(Given data)
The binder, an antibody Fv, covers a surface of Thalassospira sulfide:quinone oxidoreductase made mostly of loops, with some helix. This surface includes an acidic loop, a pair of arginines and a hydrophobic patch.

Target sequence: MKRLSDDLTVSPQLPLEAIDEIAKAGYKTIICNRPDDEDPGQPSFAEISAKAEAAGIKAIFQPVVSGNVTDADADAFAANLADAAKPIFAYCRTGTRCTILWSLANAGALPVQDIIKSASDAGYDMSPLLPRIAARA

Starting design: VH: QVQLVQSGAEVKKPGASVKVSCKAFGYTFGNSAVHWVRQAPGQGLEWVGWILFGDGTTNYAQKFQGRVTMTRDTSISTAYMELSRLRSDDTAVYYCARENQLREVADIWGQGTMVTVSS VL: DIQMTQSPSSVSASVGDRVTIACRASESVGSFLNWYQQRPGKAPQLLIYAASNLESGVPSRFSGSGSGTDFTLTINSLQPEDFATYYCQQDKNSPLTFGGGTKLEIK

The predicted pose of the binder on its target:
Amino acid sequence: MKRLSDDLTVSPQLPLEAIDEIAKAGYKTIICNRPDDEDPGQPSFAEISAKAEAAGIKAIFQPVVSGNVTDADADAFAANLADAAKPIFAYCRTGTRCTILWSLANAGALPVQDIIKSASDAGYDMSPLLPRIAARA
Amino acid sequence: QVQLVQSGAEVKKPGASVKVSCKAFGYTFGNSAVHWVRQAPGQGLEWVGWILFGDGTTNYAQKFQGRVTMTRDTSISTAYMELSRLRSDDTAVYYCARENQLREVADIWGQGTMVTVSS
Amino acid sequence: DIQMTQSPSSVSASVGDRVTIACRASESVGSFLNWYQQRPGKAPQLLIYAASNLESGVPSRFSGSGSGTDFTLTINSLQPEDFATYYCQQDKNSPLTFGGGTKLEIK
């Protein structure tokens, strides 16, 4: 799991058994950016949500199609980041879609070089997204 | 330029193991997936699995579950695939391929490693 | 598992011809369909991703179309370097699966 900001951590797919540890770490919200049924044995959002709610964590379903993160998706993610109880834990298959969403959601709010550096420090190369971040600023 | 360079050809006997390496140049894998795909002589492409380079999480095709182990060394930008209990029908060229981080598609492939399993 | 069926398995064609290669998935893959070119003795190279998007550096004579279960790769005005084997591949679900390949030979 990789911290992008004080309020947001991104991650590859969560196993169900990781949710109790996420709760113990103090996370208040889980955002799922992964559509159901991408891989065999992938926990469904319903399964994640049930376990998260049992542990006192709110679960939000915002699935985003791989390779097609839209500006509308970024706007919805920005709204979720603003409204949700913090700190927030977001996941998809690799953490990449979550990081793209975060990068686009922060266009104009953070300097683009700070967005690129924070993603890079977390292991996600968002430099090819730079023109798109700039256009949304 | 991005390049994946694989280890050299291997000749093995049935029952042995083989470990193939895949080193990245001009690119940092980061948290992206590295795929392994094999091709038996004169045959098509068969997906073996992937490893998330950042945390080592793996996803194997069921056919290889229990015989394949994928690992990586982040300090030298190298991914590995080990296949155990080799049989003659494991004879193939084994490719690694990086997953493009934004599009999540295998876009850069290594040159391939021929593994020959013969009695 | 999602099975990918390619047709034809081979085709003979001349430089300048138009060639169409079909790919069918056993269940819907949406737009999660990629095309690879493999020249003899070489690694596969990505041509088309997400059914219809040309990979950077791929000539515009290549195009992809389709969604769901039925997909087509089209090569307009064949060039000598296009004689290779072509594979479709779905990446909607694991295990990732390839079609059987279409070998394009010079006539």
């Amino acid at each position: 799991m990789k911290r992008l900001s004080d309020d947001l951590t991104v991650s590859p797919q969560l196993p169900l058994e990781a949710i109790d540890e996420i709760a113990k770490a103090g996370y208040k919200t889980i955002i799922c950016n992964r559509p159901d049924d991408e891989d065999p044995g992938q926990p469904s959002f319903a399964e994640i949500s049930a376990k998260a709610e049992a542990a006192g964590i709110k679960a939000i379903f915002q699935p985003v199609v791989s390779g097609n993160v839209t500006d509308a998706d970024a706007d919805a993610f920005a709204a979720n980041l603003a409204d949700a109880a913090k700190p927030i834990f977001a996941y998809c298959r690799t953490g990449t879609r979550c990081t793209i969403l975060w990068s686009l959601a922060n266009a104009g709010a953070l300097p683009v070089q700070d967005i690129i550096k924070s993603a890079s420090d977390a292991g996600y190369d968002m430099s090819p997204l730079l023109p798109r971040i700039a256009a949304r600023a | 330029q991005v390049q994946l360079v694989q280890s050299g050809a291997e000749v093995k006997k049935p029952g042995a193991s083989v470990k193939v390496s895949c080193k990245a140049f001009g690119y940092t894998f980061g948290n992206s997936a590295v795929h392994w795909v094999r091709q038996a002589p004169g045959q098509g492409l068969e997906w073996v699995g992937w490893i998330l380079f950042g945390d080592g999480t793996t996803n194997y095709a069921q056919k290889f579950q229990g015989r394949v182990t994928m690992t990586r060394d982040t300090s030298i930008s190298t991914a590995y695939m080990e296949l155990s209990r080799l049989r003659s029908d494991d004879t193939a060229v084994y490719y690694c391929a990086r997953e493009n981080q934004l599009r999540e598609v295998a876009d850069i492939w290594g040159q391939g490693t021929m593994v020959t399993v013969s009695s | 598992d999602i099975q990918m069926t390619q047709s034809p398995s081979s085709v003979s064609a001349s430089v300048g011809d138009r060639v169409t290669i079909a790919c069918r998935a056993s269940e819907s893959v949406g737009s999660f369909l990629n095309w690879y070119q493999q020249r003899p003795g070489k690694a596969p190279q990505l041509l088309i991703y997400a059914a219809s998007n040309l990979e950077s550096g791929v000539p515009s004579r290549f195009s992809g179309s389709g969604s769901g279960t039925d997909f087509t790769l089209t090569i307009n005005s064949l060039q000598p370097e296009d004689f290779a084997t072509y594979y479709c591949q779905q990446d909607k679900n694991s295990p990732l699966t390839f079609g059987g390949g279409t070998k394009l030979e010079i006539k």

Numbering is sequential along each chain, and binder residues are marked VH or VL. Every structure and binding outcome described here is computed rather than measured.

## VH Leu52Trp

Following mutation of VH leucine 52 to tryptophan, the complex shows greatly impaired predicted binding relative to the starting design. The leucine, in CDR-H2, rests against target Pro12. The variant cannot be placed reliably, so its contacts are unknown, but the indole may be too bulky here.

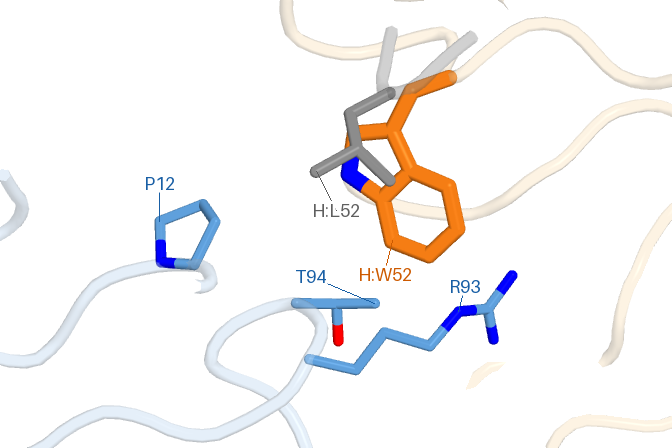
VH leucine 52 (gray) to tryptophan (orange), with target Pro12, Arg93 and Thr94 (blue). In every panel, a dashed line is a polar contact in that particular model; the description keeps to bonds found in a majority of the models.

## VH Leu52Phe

--

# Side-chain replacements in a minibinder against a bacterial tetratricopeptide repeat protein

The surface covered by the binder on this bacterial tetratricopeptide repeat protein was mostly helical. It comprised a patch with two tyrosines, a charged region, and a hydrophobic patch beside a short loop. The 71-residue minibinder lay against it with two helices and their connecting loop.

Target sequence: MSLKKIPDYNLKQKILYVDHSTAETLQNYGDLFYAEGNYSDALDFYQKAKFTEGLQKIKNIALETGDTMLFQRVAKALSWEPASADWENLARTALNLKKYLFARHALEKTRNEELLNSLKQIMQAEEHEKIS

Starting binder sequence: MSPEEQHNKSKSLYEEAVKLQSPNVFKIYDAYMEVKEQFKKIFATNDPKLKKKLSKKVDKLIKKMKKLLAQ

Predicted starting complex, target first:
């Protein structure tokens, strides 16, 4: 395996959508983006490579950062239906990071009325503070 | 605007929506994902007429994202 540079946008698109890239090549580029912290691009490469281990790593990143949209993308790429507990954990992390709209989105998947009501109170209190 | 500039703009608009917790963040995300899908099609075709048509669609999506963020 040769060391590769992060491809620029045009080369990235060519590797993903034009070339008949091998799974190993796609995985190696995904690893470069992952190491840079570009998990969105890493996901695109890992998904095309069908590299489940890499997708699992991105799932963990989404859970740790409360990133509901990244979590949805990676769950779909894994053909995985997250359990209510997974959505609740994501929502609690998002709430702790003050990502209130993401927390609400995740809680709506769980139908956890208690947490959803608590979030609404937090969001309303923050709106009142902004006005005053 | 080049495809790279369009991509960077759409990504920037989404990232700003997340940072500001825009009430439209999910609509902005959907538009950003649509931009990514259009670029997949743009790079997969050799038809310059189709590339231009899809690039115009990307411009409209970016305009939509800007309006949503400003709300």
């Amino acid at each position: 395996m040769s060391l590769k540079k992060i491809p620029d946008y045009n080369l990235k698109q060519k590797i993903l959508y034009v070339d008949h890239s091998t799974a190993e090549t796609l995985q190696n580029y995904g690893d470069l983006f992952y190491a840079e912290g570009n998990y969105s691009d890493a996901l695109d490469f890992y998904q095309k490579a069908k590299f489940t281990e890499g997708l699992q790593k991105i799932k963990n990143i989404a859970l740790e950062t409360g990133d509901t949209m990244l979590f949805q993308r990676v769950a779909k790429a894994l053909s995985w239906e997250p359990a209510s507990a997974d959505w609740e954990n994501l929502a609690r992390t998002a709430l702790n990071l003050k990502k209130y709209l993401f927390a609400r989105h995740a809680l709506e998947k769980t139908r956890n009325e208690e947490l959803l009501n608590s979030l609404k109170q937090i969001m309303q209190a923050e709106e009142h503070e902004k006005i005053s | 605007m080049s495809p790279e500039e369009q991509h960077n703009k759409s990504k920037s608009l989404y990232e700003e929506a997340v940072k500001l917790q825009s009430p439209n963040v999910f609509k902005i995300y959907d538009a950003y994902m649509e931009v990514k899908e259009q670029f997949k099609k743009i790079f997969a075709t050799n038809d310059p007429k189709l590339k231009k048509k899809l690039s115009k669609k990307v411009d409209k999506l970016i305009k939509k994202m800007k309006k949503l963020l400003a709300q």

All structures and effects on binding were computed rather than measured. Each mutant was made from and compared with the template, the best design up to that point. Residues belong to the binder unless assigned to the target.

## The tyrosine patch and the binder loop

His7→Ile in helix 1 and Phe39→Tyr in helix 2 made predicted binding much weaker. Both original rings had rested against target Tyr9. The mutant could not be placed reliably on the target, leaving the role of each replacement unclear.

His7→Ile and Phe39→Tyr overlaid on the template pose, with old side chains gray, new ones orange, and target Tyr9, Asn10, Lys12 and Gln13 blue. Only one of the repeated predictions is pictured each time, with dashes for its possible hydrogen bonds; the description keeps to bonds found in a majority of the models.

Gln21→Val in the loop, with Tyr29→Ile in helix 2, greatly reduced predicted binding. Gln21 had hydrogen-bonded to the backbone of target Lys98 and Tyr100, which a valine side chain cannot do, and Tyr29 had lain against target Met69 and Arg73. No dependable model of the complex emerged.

(Task goal)
From the data above, pick out each line containing "bacterial" and copy it.

(Answer section)
# Side-chain replacements in a minibinder against a bacterial tetratricopeptide repeat protein
The surface covered by the binder on this bacterial tetratricopeptide repeat protein was mostly helical. It comprised a patch with two tyrosines, a charged region, and a hydrophobic patch beside a short loop. The 71-residue minibinder lay against it with two helices and their connecting loop.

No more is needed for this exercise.